### What is needed
Below are entries; copy exactly the lines from the one with "Colleague: Every structure" through the one with "I103A and Y52P", both included, and leave out the rest.

### Stored data

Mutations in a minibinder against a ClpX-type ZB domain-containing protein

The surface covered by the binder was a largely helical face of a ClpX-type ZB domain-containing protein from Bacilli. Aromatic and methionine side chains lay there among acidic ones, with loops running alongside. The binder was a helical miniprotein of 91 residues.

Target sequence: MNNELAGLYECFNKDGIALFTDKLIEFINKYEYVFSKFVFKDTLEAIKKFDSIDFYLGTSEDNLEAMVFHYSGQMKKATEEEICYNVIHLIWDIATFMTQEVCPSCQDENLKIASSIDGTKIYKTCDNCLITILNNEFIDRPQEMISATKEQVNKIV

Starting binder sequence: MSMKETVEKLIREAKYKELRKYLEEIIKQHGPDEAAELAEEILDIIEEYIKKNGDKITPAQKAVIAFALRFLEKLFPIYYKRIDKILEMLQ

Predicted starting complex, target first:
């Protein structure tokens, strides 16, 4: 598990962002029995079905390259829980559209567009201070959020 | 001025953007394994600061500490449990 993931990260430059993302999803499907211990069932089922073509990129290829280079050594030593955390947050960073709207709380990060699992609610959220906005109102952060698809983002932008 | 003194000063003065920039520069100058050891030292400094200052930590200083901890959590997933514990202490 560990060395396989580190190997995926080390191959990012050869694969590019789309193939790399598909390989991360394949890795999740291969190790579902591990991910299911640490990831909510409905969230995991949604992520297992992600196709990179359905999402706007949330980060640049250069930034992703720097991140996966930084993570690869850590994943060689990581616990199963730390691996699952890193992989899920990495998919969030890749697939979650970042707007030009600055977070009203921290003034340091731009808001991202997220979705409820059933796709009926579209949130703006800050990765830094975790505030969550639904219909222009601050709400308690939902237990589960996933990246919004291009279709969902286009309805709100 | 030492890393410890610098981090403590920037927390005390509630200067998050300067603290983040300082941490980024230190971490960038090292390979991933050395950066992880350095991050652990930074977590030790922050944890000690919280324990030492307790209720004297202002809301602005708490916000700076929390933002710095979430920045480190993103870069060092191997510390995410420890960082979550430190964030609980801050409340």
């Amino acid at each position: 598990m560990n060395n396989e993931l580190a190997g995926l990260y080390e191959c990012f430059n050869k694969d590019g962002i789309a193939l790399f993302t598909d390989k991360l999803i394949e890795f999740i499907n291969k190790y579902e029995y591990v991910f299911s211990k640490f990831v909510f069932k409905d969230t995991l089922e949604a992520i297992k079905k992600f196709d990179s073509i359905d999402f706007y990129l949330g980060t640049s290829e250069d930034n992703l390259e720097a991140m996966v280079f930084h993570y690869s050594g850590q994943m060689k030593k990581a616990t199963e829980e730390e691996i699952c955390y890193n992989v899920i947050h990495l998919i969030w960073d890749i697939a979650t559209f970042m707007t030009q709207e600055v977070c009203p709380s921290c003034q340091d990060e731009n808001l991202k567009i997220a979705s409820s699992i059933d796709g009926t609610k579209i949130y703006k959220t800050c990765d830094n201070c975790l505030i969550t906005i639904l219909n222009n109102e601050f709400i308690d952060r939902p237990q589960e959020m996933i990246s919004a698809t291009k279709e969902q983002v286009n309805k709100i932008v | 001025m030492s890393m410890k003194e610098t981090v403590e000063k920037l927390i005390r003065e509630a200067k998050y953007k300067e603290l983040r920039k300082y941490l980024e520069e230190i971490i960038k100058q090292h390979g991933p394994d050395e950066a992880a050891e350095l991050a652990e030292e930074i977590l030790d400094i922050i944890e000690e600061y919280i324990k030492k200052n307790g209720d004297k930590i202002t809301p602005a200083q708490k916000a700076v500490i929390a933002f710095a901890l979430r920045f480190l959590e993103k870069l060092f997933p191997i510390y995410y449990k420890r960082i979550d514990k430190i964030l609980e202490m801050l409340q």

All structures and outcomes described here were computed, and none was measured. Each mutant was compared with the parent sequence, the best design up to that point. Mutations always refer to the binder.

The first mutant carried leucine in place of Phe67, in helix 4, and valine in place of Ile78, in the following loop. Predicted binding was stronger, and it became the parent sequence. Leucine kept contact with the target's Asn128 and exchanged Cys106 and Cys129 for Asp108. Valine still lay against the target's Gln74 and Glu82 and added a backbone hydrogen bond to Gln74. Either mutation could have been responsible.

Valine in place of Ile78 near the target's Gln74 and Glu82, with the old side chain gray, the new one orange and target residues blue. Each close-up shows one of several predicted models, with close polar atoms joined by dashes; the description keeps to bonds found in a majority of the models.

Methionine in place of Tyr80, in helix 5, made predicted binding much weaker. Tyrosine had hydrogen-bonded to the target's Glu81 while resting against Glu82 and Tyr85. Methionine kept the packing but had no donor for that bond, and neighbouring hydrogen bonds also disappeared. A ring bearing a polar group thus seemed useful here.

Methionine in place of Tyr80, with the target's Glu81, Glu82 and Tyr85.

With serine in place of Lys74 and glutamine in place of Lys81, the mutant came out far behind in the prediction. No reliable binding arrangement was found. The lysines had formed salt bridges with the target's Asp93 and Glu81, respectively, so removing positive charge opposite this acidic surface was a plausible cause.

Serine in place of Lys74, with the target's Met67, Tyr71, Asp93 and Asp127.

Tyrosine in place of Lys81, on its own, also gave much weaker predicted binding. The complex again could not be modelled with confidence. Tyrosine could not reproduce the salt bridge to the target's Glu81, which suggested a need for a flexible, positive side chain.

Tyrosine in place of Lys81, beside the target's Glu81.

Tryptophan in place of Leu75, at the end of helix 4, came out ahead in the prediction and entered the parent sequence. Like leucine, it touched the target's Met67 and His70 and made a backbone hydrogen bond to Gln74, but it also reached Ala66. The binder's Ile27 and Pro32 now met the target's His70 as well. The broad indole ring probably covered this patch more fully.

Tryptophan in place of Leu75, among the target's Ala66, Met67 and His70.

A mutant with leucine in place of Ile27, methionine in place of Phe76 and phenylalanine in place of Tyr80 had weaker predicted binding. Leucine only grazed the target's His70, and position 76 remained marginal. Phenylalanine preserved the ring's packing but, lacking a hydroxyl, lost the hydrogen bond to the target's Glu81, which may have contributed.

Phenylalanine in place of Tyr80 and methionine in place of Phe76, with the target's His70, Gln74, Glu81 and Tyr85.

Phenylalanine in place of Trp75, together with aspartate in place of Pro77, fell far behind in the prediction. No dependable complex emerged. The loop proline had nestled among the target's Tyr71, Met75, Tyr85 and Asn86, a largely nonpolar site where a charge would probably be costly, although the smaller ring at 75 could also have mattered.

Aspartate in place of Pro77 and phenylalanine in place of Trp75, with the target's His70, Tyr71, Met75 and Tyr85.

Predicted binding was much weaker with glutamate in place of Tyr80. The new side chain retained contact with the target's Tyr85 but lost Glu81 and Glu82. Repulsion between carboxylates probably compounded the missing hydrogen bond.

...

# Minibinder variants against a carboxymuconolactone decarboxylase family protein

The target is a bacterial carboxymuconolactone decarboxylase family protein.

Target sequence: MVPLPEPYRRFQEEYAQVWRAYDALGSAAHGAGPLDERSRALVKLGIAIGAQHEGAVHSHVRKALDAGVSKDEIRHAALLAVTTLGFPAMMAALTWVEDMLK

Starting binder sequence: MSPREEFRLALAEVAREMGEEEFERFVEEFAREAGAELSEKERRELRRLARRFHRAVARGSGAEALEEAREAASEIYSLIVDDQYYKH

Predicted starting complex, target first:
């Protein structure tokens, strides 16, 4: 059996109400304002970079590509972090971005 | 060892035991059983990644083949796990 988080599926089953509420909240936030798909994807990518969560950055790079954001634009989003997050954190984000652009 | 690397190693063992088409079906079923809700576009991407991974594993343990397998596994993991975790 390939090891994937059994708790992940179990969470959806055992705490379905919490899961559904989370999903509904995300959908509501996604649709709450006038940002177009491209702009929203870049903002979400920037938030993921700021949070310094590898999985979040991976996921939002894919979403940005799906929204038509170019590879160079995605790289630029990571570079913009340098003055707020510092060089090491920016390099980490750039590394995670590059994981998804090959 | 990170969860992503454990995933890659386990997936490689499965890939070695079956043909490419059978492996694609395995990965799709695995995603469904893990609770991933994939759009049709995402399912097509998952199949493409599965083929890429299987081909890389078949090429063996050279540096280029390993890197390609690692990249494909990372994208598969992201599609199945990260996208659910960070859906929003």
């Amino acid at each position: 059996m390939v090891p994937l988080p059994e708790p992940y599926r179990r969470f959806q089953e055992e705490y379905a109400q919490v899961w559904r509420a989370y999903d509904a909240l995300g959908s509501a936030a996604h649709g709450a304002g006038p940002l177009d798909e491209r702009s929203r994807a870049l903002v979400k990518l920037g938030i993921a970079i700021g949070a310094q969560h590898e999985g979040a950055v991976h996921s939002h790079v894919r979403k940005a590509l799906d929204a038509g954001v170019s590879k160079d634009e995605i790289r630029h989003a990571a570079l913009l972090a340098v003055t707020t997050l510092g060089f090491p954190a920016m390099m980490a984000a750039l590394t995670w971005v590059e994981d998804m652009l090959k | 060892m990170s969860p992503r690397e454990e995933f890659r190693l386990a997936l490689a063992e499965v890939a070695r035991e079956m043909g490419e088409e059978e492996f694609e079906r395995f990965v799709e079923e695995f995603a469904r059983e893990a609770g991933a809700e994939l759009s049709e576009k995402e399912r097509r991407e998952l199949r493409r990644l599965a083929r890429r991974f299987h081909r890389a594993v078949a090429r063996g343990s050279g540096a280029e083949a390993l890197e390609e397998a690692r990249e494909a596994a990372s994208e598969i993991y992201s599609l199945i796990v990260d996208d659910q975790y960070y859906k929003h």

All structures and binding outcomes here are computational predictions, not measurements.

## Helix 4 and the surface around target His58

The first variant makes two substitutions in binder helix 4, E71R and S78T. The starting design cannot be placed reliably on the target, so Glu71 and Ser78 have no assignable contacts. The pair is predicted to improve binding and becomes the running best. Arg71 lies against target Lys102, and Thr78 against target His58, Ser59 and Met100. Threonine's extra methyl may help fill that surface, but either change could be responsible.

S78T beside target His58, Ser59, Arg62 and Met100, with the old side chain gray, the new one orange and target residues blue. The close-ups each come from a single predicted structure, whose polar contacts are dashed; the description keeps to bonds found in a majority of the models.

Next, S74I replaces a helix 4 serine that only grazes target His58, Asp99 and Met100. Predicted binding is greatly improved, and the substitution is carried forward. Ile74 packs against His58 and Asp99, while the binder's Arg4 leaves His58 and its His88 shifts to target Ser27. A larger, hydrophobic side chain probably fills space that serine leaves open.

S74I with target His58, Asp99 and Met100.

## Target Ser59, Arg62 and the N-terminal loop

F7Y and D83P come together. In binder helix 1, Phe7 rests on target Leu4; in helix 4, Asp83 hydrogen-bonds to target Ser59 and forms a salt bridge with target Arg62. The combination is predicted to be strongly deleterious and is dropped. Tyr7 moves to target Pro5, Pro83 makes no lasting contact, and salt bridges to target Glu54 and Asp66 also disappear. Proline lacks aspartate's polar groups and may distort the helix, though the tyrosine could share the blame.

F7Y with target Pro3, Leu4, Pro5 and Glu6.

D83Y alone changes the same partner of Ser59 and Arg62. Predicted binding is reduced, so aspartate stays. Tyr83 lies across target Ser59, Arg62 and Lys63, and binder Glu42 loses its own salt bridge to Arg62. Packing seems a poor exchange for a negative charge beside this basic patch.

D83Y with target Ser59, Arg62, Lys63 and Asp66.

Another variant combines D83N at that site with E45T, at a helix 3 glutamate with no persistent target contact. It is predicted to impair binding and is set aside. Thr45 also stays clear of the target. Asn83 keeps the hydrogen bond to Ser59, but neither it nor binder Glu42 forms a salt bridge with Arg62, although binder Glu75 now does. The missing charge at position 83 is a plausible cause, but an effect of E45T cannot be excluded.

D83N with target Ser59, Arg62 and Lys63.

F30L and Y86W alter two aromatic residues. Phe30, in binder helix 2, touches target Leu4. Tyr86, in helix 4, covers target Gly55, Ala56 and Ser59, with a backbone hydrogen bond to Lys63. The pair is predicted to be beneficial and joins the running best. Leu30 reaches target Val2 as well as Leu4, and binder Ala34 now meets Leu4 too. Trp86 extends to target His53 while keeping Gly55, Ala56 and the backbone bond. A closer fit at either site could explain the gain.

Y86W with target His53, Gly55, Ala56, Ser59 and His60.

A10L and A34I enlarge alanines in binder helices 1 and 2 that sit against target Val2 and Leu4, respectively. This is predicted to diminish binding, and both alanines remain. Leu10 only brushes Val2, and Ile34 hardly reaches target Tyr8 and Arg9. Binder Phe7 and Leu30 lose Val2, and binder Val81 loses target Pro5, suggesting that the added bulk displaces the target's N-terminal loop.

==

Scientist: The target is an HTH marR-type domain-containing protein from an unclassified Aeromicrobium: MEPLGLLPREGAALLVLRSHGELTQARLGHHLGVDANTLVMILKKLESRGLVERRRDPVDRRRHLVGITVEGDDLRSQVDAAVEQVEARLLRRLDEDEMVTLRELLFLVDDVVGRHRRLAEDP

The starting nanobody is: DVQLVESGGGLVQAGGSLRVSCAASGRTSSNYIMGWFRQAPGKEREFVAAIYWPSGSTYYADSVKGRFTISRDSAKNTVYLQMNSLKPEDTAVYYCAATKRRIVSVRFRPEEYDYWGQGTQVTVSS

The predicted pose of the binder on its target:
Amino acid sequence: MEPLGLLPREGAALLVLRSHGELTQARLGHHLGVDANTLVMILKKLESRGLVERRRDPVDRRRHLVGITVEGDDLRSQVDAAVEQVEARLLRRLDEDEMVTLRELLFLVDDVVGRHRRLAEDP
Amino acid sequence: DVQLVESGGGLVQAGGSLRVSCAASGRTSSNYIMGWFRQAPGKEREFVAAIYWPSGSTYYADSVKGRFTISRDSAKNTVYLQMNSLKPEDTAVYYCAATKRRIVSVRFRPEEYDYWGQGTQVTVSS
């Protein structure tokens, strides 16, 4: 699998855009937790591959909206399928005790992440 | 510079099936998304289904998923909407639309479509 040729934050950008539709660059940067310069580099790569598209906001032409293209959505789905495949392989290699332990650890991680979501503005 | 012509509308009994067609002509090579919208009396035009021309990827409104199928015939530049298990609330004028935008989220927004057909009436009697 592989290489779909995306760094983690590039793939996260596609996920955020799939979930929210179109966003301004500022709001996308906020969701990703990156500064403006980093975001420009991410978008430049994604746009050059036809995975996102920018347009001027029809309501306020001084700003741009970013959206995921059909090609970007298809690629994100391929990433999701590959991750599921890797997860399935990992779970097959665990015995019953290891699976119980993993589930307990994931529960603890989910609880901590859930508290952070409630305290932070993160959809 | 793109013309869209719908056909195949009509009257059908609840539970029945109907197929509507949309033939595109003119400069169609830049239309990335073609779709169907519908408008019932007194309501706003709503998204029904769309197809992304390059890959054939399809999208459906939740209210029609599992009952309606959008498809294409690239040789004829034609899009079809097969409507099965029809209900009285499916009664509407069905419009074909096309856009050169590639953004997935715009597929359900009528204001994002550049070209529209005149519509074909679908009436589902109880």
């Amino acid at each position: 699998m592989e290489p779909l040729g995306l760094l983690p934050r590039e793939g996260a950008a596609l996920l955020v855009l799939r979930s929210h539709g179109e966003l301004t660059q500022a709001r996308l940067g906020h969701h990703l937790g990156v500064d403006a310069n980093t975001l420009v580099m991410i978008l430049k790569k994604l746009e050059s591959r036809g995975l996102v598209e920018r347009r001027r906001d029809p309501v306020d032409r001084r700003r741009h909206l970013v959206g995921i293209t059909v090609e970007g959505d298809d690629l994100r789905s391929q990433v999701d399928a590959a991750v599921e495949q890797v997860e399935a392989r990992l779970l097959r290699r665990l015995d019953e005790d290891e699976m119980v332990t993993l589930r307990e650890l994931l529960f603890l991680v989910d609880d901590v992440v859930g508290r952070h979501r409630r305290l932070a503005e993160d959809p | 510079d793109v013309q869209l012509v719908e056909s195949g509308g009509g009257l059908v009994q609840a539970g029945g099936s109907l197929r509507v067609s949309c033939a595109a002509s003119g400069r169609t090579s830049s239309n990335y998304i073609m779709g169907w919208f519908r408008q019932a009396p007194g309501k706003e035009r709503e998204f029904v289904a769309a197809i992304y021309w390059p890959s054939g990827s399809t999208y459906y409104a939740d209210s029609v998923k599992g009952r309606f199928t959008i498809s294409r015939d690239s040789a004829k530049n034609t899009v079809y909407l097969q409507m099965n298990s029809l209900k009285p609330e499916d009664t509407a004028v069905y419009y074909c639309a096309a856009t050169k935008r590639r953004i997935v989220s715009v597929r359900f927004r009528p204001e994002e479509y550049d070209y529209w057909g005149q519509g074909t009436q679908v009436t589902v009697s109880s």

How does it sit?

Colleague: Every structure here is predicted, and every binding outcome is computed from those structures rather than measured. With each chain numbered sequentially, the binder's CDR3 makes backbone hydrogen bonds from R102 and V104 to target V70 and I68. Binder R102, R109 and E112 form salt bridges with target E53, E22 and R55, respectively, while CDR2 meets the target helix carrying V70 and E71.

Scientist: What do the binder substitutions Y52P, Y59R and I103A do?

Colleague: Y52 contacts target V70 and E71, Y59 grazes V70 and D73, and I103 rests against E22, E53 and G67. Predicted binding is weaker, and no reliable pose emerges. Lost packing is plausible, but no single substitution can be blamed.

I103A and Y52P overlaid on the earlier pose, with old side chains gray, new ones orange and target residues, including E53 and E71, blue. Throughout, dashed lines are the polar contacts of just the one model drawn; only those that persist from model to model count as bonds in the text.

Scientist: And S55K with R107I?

### Task result
Colleague: Every structure here is predicted, and every binding outcome is computed from those structures rather than measured. With each chain numbered sequentially, the binder's CDR3 makes backbone hydrogen bonds from R102 and V104 to target V70 and I68. Binder R102, R109 and E112 form salt bridges with target E53, E22 and R55, respectively, while CDR2 meets the target helix carrying V70 and E71.

Scientist: What do the binder substitutions Y52P, Y59R and I103A do?

Colleague: Y52 contacts target V70 and E71, Y59 grazes V70 and D73, and I103 rests against E22, E53 and G67. Predicted binding is weaker, and no reliable pose emerges. Lost packing is plausible, but no single substitution can be blamed.

I103A and Y52P overlaid on the earlier pose, with old side chains gray, new ones orange and target residues, including E53 and E71, blue. Throughout, dashed lines are the polar contacts of just the one model drawn; only those that persist from model to model count as bonds in the text.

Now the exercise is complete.